Department of Evolutionary and Environmental Biology, University of Haifa, Haifa 31905, Israel.
Mol Phylogenet Evol. 2012 Jan;62(1):1-8. doi: 10.1016/j.ympev.2011.06.021. Epub 2011 Jul 6.
Accurate phylogenetic reconstruction methods are inherently computationally heavy and therefore are limited to relatively small numbers of taxa. Supertree construction is the task of amalgamating small trees over partial sets into a big tree over the complete taxa set. The need for fast and accurate supertree methods has become crucial due to the enormous number of new genomic sequences generated by modern technology and the desire to use them for classification purposes. In particular, the Assembling the Tree of Life (ATOL) program aims at constructing the evolutionary history of all living organisms on Earth. When dealing with unrooted trees, a quartet - an unrooted tree over four taxa - is the most basic piece of phylogenetic information. Therefore, quartet amalgamation stands at the heart of any supertree problem as it concerns combining many minimal pieces of information into a single, coherent, and more comprehensive piece of information. We have devised an extremely fast algorithm for quartet amalgamation and implemented it in a very efficient code. The new code can handle over a hundred millions of quartet trees over several hundreds of taxa with very high accuracy.
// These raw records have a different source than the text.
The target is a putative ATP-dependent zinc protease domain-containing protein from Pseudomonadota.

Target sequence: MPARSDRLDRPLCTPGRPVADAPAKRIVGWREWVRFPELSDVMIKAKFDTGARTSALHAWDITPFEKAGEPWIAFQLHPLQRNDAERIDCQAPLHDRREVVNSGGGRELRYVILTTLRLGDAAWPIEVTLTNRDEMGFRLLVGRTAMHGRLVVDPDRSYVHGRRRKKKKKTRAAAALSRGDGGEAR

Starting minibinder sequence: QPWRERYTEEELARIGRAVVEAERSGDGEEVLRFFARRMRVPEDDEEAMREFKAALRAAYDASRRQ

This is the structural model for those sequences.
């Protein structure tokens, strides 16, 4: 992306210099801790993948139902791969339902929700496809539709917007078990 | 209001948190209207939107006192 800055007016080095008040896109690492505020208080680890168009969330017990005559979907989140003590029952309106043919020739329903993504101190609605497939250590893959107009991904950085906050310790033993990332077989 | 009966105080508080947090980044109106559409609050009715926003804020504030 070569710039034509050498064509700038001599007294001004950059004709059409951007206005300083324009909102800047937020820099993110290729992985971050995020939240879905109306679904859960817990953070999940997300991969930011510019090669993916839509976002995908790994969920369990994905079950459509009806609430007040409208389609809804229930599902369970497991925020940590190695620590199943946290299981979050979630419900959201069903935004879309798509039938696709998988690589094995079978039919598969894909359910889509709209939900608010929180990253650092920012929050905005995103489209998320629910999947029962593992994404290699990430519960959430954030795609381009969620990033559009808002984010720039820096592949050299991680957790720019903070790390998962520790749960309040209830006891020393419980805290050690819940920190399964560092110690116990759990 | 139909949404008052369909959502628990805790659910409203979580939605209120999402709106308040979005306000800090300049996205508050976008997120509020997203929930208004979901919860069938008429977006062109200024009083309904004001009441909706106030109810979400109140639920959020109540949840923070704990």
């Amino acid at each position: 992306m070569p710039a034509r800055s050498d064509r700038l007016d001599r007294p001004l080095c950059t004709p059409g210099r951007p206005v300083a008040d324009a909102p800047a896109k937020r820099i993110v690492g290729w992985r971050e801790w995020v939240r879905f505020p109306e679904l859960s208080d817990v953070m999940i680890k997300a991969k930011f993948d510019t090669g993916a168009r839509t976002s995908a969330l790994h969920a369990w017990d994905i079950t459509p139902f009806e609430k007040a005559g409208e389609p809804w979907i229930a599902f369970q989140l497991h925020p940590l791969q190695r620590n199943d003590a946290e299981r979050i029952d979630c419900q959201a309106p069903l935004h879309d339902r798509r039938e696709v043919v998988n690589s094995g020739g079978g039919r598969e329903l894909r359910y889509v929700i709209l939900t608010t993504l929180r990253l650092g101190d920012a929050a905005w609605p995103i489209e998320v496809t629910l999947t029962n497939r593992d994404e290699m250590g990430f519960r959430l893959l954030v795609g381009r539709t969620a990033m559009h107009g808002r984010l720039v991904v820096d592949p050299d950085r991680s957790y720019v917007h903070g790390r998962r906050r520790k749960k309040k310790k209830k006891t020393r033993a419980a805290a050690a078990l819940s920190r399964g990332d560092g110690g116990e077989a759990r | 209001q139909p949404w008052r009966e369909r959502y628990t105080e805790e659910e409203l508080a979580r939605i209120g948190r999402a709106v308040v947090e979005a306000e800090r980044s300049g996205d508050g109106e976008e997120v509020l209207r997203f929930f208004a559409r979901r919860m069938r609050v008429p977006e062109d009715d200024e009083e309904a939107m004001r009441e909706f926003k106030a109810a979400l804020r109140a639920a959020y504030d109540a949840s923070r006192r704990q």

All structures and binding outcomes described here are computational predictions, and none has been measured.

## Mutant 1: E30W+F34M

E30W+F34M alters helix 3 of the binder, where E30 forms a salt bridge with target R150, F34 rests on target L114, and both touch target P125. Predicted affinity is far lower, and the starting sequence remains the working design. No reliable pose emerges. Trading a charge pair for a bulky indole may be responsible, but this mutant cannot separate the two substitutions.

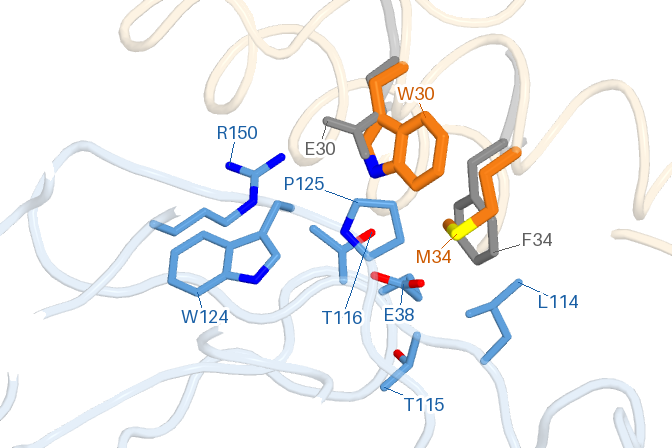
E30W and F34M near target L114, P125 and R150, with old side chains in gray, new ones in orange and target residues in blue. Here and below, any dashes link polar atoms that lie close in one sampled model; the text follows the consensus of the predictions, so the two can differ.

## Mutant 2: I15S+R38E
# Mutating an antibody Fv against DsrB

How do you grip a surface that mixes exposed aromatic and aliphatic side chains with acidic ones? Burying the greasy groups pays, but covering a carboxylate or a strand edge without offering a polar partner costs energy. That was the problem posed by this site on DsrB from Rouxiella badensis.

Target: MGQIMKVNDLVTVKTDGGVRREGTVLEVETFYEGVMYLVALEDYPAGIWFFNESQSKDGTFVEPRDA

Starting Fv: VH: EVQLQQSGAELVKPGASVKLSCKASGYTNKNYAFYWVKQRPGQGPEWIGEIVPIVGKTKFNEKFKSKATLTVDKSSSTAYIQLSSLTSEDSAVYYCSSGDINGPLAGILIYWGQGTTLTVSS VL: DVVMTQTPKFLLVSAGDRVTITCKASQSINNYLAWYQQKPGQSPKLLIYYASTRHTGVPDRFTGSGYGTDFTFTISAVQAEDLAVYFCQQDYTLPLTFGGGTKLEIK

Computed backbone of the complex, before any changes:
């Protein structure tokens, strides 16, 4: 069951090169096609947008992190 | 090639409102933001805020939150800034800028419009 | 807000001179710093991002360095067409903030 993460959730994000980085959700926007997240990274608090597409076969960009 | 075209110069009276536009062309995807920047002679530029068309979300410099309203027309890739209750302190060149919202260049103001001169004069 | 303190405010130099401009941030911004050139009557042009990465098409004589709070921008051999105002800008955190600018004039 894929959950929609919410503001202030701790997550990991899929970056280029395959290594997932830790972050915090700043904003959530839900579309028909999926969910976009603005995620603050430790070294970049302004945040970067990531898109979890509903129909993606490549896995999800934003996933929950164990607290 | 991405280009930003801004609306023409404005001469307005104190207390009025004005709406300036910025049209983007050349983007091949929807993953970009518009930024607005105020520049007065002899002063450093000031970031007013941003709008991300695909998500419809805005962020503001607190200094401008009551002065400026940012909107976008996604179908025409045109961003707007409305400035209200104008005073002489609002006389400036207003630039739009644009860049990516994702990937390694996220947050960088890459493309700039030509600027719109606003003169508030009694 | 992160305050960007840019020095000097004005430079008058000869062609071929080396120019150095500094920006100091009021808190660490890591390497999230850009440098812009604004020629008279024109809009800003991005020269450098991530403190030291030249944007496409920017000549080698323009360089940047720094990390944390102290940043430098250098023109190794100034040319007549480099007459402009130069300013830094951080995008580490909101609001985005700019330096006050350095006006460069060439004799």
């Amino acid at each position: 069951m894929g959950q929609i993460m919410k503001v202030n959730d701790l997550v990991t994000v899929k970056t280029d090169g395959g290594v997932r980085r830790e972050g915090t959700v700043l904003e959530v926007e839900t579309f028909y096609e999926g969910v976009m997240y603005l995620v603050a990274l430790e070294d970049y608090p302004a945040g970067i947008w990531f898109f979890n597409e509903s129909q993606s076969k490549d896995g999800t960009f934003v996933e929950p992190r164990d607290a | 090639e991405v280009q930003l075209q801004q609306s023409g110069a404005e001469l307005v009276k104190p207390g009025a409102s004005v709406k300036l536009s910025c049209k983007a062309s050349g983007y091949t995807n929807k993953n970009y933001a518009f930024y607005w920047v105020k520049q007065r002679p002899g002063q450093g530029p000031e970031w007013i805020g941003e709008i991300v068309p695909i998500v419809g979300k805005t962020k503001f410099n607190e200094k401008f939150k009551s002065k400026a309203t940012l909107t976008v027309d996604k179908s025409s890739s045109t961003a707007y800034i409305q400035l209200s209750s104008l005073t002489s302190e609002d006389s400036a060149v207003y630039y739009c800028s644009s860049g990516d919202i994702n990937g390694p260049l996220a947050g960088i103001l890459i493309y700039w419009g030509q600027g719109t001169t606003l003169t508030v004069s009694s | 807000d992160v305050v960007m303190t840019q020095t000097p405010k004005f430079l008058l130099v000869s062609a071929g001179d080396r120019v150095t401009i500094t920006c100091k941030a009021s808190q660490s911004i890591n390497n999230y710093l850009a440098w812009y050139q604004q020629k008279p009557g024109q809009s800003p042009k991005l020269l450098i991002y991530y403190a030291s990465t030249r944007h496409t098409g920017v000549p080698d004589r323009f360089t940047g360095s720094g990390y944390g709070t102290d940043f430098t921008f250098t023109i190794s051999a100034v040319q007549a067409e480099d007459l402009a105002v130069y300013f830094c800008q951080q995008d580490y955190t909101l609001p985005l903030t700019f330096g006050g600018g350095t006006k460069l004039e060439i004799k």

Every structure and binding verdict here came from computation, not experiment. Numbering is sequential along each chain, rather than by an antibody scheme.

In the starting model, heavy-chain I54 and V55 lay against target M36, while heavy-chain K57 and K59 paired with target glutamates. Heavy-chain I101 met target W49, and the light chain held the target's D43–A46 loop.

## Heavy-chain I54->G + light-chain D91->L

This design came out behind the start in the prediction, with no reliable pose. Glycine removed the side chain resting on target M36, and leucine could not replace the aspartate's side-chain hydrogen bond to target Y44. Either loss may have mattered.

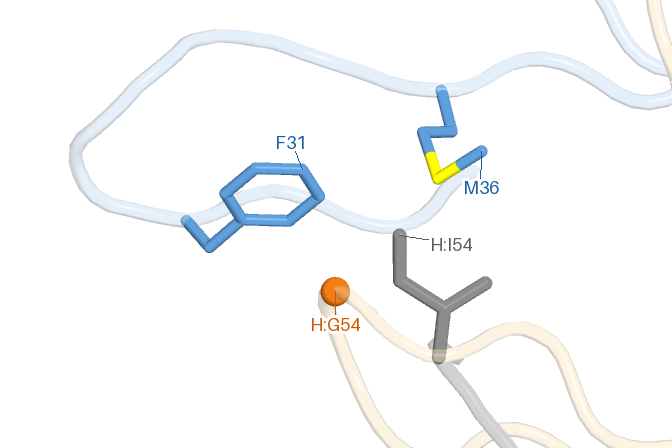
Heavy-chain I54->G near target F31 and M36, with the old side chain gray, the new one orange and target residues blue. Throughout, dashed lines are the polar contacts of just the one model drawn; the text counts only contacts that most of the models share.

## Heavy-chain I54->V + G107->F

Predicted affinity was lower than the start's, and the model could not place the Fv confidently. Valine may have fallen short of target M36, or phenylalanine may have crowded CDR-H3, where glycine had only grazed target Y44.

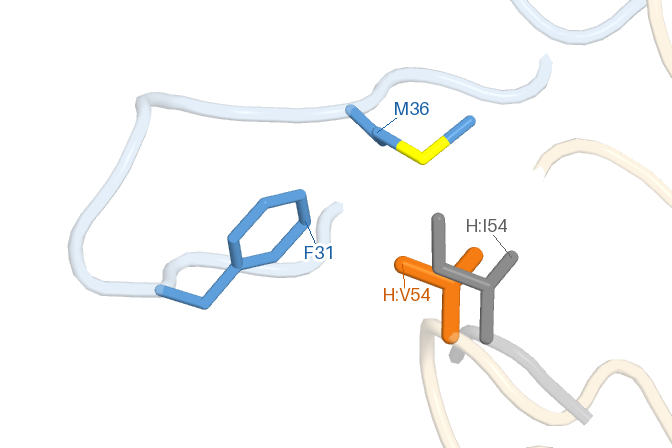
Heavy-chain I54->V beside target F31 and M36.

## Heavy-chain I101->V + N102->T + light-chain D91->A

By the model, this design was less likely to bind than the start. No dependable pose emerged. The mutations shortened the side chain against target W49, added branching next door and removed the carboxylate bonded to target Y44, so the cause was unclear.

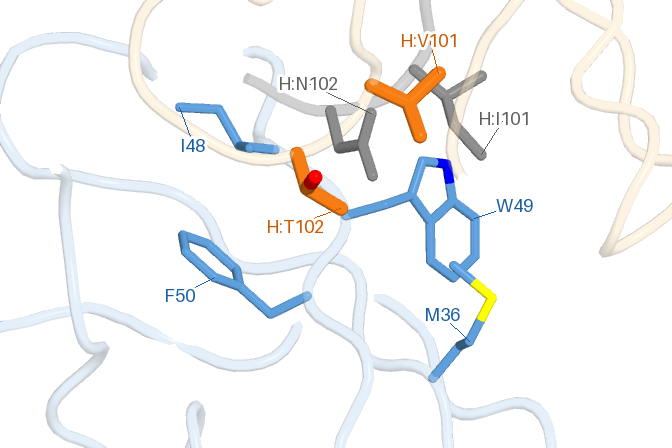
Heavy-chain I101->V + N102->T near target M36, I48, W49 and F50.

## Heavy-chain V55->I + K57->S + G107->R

准确的系统发育重建方法在计算上非常复杂,因此仅限于相对较少的分类单元。超级树构建是将小的树通过部分数据集合并成一个包含完整分类单元集的大树的任务。由于现代技术产生的大量新基因组序列以及将它们用于分类目的的需求,快速准确的超级树方法变得至关重要。特别是,构建生命之树 (ATOL) 计划旨在构建地球上所有生物的进化历史。在处理无根树时,四分体——一个由四个分类单元组成的无根树——是最基本的系统发育信息。因此,四分体合并是任何超级树问题的核心,因为它涉及将许多最小的信息组合成一个单一、连贯和更全面的信息。我们设计了一种非常快速的四分体合并算法,并在一个非常高效的代码中实现了它。新代码可以非常准确地处理超过数亿个四分体树,每个树有数百个分类单元。